Auf assyrischen Reliefs aus altbabylonischer Zeit während der Herrschaft Hammurapis sind zwei Versionen dargestellt: Dem Verurteilten wird entweder mit der Spitze des aufgerichteten Pfahls die Brust durchbohrt, so dass der Oberkörper überhängt, oder die Pfahlspitze wird rittlings in den Leib gebohrt.
Im Mittelalter war die Pfählung auch in Europa weit verbreitet, vom Volk wurde sie scherzhaft als „Reiten auf dem einbeinigen Roß“ bezeichnet. Neben der Methode des Begrabens bei lebendigem Leib wurde das Pfählen auch im Mittelalter Bestand des Strafrechts – hier wurden die Opfer allerdings schon zuvor getötet. Im Jahre 1504 ließ man in Wien einen mordenden Bäcker aufspießen; dieser war zu dem Zeitpunkt noch bei vollem Bewusstsein.

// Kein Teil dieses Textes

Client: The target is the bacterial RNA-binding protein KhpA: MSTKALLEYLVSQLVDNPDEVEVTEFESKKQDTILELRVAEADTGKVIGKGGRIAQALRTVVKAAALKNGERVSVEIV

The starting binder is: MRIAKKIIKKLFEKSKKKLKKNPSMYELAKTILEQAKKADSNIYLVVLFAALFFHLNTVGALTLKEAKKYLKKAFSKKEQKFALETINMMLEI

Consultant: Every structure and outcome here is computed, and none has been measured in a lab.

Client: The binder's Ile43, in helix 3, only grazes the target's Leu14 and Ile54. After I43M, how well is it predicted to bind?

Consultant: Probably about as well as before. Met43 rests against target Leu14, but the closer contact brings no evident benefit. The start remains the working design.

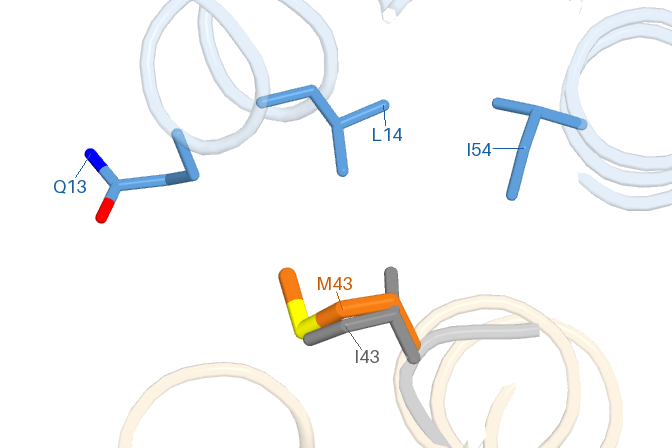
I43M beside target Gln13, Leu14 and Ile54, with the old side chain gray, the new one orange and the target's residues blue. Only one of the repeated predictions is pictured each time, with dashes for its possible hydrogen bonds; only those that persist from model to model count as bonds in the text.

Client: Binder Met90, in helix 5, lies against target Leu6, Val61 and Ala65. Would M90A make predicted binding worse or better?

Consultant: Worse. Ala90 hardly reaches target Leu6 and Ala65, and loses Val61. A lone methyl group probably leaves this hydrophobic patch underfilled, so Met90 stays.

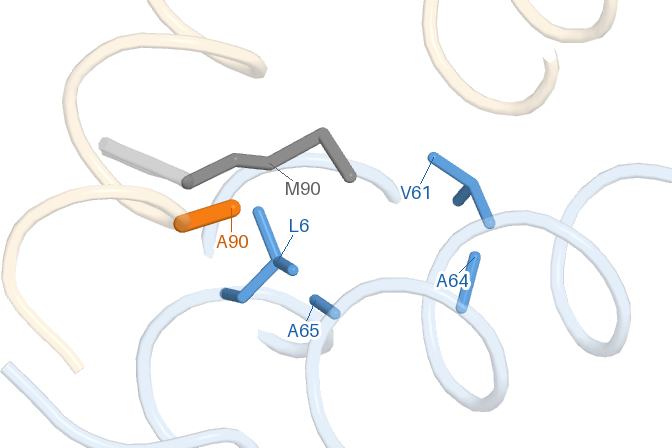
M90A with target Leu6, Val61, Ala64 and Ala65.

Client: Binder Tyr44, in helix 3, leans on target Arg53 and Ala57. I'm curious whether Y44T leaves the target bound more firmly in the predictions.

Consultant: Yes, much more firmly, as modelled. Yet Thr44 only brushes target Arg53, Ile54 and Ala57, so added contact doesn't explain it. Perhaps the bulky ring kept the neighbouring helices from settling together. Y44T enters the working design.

Das Pfählen als Hinrichtungsart im deutschen Mittelalter ist jedoch weitgehend nicht identisch mit dem osteuropäischen Pfählen, wie es weiter unten beschrieben ist. Üblicherweise wurde der Delinquent - oft handelte es sich, wenn wir den Rechtsbüchern des Mittelalters Glauben schenken dürfen, um Ehebrecher - lebendig begraben und dann mit einem Pfahl durchbohrt. Wie der Rechtshistoriker Dieter Feucht (s. unten) nachgewiesen hat, diente das Pfählen nicht als Hinrichtungsart an sich, sondern sollte den Hingerichteten dauerhaft unter der Erde halten, damit er nicht als rächender Wiedergänger zu den Lebenden zurückkehrte. Insofern gleicht diese Maßnahme dem Pfählen von Vampiren. Auch hier wurde - ganz im Gegensatz zu den modernen Mythen aus Romanen und Filmen - der Untote nicht vernichtet, sondern lediglich in seinem Grab festgenagelt. Die Zerstörung eines schädigenden Wiedergängers oder Vampirs erfolgte grundsätzlich durch das Köpfen und das Zerstückeln oder Verbrennen des Herzens. Die filmisch gern in Szene gesetzte Auflösung des Vampirkörpers durch Zerbröckeln, Zerlaufen oder blitzartiges Zerplatzen etc. hat mit der volkskundlichen Überlieferung nichts zu tun.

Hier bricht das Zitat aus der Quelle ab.